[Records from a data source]
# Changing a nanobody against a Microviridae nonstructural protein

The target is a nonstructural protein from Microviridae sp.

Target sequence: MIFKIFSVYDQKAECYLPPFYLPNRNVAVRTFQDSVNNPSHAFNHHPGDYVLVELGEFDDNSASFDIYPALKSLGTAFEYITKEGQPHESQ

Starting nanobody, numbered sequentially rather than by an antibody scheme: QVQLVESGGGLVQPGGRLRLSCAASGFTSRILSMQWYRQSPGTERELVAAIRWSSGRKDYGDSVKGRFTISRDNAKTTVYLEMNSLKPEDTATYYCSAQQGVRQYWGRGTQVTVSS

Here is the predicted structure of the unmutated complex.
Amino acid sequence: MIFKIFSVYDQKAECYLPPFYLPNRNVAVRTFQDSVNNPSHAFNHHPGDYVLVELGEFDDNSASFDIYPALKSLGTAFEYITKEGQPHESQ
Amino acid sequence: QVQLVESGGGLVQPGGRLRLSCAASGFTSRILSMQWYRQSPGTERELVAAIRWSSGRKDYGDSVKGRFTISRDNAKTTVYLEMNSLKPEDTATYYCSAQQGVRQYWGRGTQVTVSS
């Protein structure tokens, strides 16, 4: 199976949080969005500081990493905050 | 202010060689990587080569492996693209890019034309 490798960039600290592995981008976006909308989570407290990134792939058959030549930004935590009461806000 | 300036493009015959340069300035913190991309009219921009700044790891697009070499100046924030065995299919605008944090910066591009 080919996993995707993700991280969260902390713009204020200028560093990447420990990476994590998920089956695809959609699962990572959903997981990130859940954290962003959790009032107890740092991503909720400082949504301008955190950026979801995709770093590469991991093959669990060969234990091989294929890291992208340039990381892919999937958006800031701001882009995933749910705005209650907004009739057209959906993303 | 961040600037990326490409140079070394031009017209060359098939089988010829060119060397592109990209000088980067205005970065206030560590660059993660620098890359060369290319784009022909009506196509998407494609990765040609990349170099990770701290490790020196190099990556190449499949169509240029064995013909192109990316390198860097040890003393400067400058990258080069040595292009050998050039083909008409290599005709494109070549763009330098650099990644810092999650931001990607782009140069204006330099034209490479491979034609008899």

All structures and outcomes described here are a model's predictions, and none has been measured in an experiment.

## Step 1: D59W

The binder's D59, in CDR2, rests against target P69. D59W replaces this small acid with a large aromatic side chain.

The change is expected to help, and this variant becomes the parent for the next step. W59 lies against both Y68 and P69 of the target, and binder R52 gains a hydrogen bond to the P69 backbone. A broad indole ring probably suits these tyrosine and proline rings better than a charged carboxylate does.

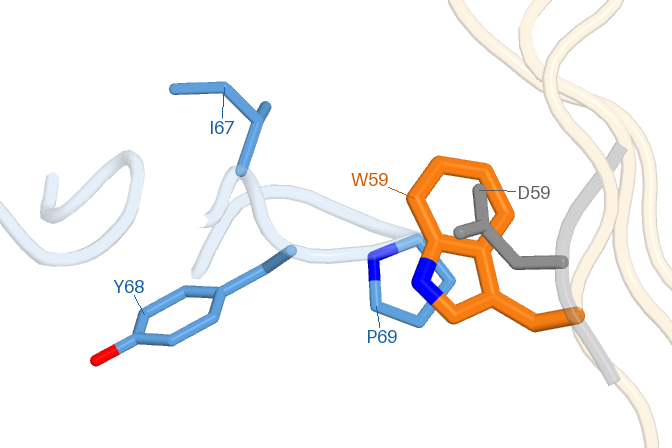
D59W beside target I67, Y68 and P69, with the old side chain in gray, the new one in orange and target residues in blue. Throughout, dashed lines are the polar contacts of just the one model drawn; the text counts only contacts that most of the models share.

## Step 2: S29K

Task requirements
What is needed here is an exact transcription of every record above, with images excluded.

Written response
# Changing a nanobody against a Microviridae nonstructural protein

The target is a nonstructural protein from Microviridae sp.

Target sequence: MIFKIFSVYDQKAECYLPPFYLPNRNVAVRTFQDSVNNPSHAFNHHPGDYVLVELGEFDDNSASFDIYPALKSLGTAFEYITKEGQPHESQ

Starting nanobody, numbered sequentially rather than by an antibody scheme: QVQLVESGGGLVQPGGRLRLSCAASGFTSRILSMQWYRQSPGTERELVAAIRWSSGRKDYGDSVKGRFTISRDNAKTTVYLEMNSLKPEDTATYYCSAQQGVRQYWGRGTQVTVSS

Here is the predicted structure of the unmutated complex.
Amino acid sequence: MIFKIFSVYDQKAECYLPPFYLPNRNVAVRTFQDSVNNPSHAFNHHPGDYVLVELGEFDDNSASFDIYPALKSLGTAFEYITKEGQPHESQ
Amino acid sequence: QVQLVESGGGLVQPGGRLRLSCAASGFTSRILSMQWYRQSPGTERELVAAIRWSSGRKDYGDSVKGRFTISRDNAKTTVYLEMNSLKPEDTATYYCSAQQGVRQYWGRGTQVTVSS
């Protein structure tokens, strides 16, 4: 199976949080969005500081990493905050 | 202010060689990587080569492996693209890019034309 490798960039600290592995981008976006909308989570407290990134792939058959030549930004935590009461806000 | 300036493009015959340069300035913190991309009219921009700044790891697009070499100046924030065995299919605008944090910066591009 080919996993995707993700991280969260902390713009204020200028560093990447420990990476994590998920089956695809959609699962990572959903997981990130859940954290962003959790009032107890740092991503909720400082949504301008955190950026979801995709770093590469991991093959669990060969234990091989294929890291992208340039990381892919999937958006800031701001882009995933749910705005209650907004009739057209959906993303 | 961040600037990326490409140079070394031009017209060359098939089988010829060119060397592109990209000088980067205005970065206030560590660059993660620098890359060369290319784009022909009506196509998407494609990765040609990349170099990770701290490790020196190099990556190449499949169509240029064995013909192109990316390198860097040890003393400067400058990258080069040595292009050998050039083909008409290599005709494109070549763009330098650099990644810092999650931001990607782009140069204006330099034209490479491979034609008899």

All structures and outcomes described here are a model's predictions, and none has been measured in an experiment.

## Step 1: D59W

The binder's D59, in CDR2, rests against target P69. D59W replaces this small acid with a large aromatic side chain.

The change is expected to help, and this variant becomes the parent for the next step. W59 lies against both Y68 and P69 of the target, and binder R52 gains a hydrogen bond to the P69 backbone. A broad indole ring probably suits these tyrosine and proline rings better than a charged carboxylate does.

D59W beside target I67, Y68 and P69, with the old side chain in gray, the new one in orange and target residues in blue. Throughout, dashed lines are the polar contacts of just the one model drawn; the text counts only contacts that most of the models share.

## Step 2: S29K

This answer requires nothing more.